====== Data
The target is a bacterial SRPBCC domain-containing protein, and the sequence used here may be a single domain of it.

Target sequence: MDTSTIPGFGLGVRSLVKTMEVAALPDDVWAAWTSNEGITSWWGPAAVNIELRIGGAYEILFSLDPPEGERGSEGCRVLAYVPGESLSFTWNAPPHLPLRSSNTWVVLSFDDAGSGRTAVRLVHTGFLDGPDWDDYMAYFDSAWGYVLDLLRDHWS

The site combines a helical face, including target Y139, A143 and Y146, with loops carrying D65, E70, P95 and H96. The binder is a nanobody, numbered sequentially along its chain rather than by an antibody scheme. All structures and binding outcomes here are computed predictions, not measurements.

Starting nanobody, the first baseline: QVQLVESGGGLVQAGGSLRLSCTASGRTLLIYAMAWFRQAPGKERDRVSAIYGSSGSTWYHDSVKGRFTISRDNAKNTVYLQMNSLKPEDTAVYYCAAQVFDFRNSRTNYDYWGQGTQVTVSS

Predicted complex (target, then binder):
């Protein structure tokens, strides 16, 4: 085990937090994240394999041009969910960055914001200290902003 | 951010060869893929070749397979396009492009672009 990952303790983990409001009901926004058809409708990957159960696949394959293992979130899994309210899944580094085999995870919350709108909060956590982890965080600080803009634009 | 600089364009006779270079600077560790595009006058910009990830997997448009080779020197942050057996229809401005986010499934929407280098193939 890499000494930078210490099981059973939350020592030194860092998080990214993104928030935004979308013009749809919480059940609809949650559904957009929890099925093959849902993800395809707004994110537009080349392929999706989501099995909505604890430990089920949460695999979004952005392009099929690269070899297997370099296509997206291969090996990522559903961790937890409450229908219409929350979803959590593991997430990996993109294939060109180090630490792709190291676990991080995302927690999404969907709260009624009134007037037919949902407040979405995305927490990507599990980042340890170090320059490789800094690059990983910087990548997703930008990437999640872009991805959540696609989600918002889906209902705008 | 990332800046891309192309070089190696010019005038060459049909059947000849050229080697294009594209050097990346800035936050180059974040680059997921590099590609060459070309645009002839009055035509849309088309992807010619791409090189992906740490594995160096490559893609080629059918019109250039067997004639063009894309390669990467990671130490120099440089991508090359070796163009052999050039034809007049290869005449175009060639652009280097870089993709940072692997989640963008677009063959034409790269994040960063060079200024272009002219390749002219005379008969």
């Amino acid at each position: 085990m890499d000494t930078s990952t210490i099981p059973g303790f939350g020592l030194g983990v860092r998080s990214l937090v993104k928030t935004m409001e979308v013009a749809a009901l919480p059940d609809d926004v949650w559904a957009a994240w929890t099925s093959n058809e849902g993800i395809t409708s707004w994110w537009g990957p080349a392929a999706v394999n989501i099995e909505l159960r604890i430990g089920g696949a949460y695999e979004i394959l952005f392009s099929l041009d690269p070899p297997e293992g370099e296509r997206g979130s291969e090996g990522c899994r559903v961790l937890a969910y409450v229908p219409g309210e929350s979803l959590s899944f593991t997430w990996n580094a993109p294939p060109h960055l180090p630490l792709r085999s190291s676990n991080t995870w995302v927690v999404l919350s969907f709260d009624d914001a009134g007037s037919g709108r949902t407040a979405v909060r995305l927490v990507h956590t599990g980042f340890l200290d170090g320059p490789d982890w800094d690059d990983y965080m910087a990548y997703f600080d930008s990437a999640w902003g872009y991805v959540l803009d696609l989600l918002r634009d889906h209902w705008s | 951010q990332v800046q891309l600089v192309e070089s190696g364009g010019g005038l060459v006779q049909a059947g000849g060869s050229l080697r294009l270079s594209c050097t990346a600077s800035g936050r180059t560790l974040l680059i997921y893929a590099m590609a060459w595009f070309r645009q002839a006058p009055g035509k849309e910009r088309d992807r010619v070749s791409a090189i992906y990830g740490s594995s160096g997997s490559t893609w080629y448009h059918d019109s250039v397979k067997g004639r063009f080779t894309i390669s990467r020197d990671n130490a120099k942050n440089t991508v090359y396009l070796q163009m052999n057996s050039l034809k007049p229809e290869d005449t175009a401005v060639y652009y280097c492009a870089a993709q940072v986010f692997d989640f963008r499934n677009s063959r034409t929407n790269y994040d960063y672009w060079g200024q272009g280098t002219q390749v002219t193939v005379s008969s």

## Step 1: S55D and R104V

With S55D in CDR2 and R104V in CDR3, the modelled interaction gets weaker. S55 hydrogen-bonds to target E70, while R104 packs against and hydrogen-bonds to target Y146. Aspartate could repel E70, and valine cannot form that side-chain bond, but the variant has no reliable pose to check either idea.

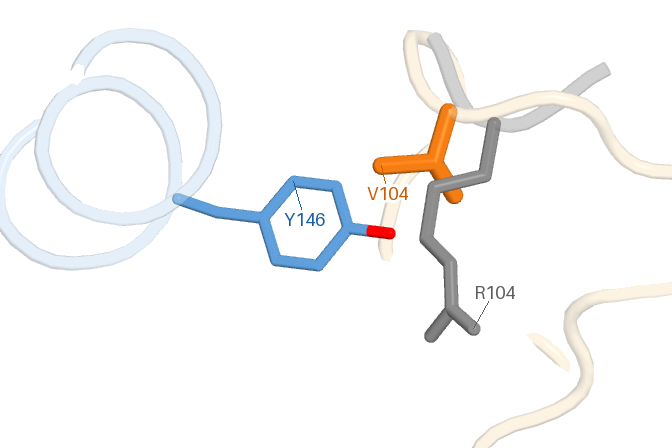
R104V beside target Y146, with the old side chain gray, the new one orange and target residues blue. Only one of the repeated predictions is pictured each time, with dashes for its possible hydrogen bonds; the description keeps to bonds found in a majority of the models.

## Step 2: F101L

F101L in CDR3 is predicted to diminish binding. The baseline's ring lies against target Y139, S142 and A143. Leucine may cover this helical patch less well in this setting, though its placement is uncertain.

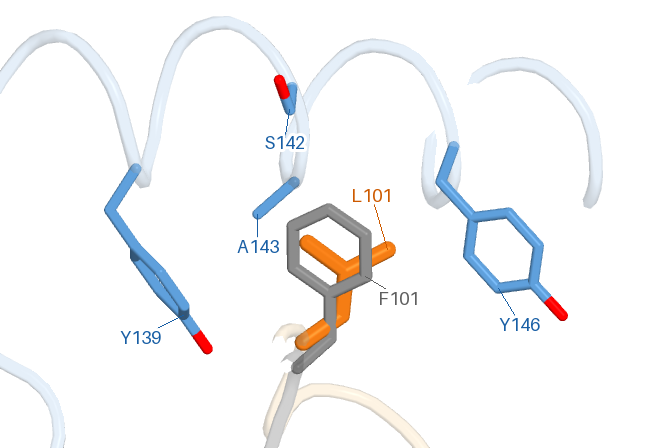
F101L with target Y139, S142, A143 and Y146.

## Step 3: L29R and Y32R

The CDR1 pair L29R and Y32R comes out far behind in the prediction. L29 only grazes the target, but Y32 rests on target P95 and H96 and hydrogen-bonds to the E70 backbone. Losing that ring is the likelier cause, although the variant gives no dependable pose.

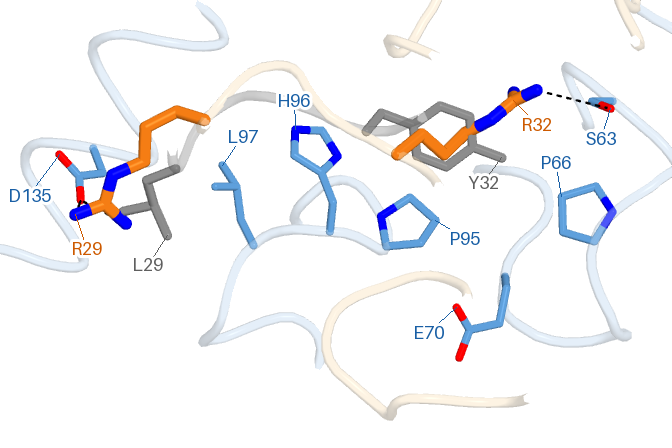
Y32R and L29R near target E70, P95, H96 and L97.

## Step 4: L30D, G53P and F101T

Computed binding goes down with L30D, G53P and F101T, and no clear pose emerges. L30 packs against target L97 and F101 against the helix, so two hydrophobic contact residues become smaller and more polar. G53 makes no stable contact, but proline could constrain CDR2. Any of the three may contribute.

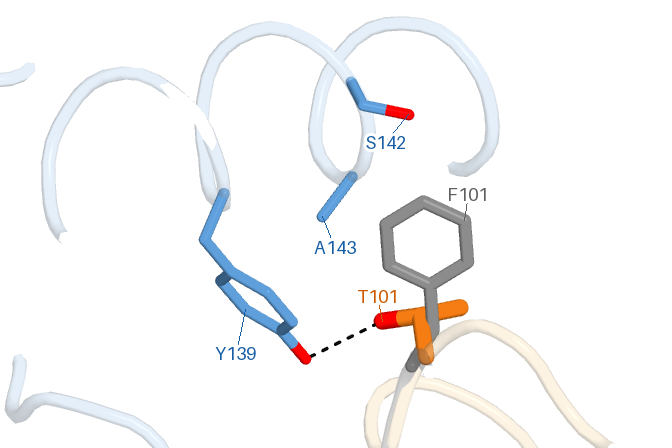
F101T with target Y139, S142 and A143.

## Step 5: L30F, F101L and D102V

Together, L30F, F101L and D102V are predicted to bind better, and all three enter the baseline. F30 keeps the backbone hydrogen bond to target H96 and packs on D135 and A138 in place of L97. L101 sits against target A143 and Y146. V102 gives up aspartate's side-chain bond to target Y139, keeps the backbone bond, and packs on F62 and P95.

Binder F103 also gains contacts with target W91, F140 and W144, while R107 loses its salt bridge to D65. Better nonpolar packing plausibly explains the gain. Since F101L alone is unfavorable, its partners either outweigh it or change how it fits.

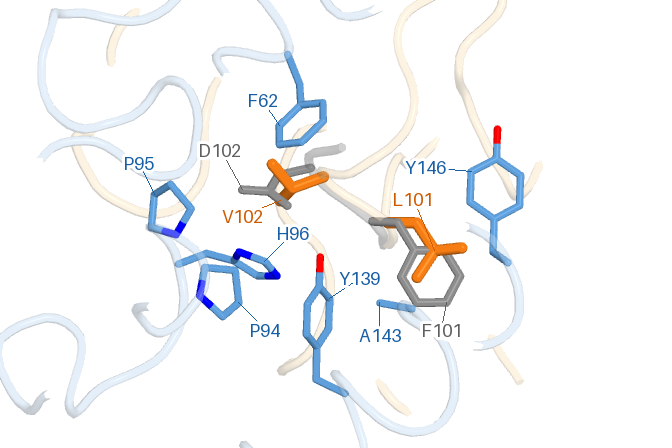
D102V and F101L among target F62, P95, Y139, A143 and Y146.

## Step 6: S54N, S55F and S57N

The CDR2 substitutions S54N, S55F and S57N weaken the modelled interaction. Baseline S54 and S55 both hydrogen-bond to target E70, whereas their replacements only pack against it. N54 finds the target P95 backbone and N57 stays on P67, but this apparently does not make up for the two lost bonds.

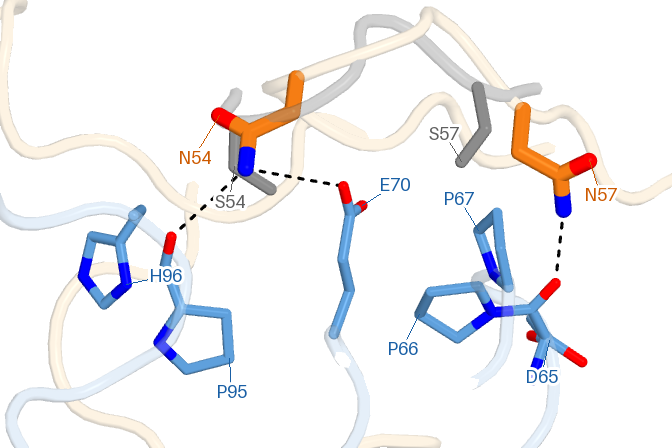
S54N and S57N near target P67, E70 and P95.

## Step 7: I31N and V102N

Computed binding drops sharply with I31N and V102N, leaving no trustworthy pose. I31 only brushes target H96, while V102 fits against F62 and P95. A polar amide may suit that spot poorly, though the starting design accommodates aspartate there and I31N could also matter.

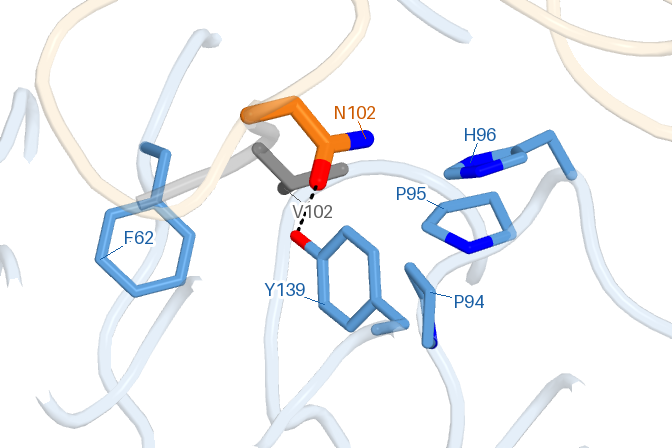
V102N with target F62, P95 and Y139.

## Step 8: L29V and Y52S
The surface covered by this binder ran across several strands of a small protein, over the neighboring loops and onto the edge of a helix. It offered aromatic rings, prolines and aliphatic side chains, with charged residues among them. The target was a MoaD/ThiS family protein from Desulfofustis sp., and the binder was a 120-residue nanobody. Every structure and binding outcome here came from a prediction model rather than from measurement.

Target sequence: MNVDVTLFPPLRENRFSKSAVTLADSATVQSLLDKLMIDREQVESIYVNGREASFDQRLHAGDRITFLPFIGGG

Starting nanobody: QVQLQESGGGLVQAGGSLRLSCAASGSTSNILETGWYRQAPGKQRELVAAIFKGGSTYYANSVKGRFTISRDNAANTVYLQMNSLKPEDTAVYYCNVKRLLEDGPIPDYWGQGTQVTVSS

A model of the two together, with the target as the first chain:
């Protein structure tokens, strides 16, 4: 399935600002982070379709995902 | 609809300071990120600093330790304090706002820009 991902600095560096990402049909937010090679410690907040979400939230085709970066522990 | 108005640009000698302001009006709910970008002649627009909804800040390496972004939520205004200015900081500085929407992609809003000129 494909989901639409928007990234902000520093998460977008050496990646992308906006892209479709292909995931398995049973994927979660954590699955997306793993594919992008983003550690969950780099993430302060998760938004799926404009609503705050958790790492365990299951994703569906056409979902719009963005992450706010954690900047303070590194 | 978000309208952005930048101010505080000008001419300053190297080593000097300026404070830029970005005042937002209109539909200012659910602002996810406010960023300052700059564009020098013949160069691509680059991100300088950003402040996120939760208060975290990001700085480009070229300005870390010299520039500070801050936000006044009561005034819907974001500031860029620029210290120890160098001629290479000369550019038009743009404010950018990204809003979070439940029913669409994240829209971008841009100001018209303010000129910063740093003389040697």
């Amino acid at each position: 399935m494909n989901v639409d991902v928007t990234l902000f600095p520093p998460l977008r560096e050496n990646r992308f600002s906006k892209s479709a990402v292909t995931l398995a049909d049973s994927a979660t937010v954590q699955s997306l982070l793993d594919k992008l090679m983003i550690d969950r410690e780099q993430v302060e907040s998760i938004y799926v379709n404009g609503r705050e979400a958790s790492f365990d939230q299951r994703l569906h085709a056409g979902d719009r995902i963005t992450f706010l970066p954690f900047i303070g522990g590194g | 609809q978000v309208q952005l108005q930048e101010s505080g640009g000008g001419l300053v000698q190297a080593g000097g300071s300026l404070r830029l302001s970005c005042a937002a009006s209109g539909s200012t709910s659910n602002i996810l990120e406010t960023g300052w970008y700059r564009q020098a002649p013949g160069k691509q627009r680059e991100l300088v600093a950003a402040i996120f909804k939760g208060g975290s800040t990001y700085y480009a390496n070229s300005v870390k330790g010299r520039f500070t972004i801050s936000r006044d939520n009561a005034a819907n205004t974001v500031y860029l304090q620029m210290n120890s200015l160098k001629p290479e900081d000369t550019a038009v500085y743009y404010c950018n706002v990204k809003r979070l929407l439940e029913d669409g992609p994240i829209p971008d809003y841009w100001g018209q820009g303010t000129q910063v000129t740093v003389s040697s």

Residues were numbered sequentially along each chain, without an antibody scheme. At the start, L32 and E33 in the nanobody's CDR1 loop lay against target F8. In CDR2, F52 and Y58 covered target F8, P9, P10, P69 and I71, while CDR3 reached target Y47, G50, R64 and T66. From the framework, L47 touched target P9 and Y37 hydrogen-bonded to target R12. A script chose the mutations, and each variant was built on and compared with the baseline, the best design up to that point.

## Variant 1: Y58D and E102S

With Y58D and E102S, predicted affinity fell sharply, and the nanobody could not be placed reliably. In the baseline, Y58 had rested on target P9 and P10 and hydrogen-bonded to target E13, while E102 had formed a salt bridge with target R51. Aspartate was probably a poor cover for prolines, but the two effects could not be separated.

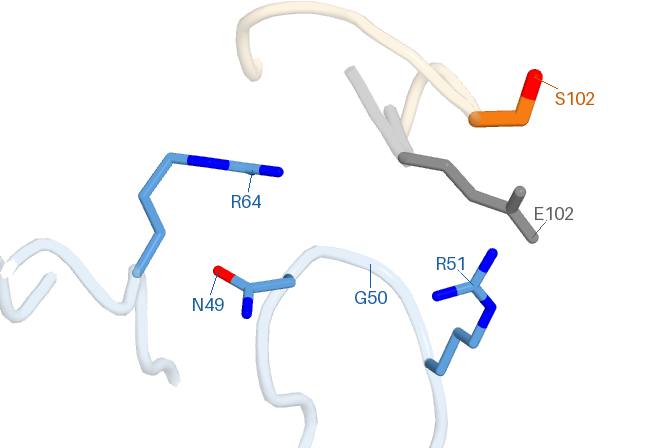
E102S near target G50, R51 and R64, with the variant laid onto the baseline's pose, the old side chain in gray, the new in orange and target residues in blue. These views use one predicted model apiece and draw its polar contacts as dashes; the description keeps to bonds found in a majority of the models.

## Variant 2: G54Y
============
From the records above, transcribe exactly the lines starting at the one containing "F101T with target Y139, S142 and A143." and ending at the one containing "## Step 7: I31N and V102N". Skip the pictures.

F101T with target Y139, S142 and A143.

## Step 5: L30F, F101L and D102V

Together, L30F, F101L and D102V are predicted to bind better, and all three enter the baseline. F30 keeps the backbone hydrogen bond to target H96 and packs on D135 and A138 in place of L97. L101 sits against target A143 and Y146. V102 gives up aspartate's side-chain bond to target Y139, keeps the backbone bond, and packs on F62 and P95.

Binder F103 also gains contacts with target W91, F140 and W144, while R107 loses its salt bridge to D65. Better nonpolar packing plausibly explains the gain. Since F101L alone is unfavorable, its partners either outweigh it or change how it fits.

D102V and F101L among target F62, P95, Y139, A143 and Y146.

## Step 6: S54N, S55F and S57N

The CDR2 substitutions S54N, S55F and S57N weaken the modelled interaction. Baseline S54 and S55 both hydrogen-bond to target E70, whereas their replacements only pack against it. N54 finds the target P95 backbone and N57 stays on P67, but this apparently does not make up for the two lost bonds.

S54N and S57N near target P67, E70 and P95.

## Step 7: I31N and V102N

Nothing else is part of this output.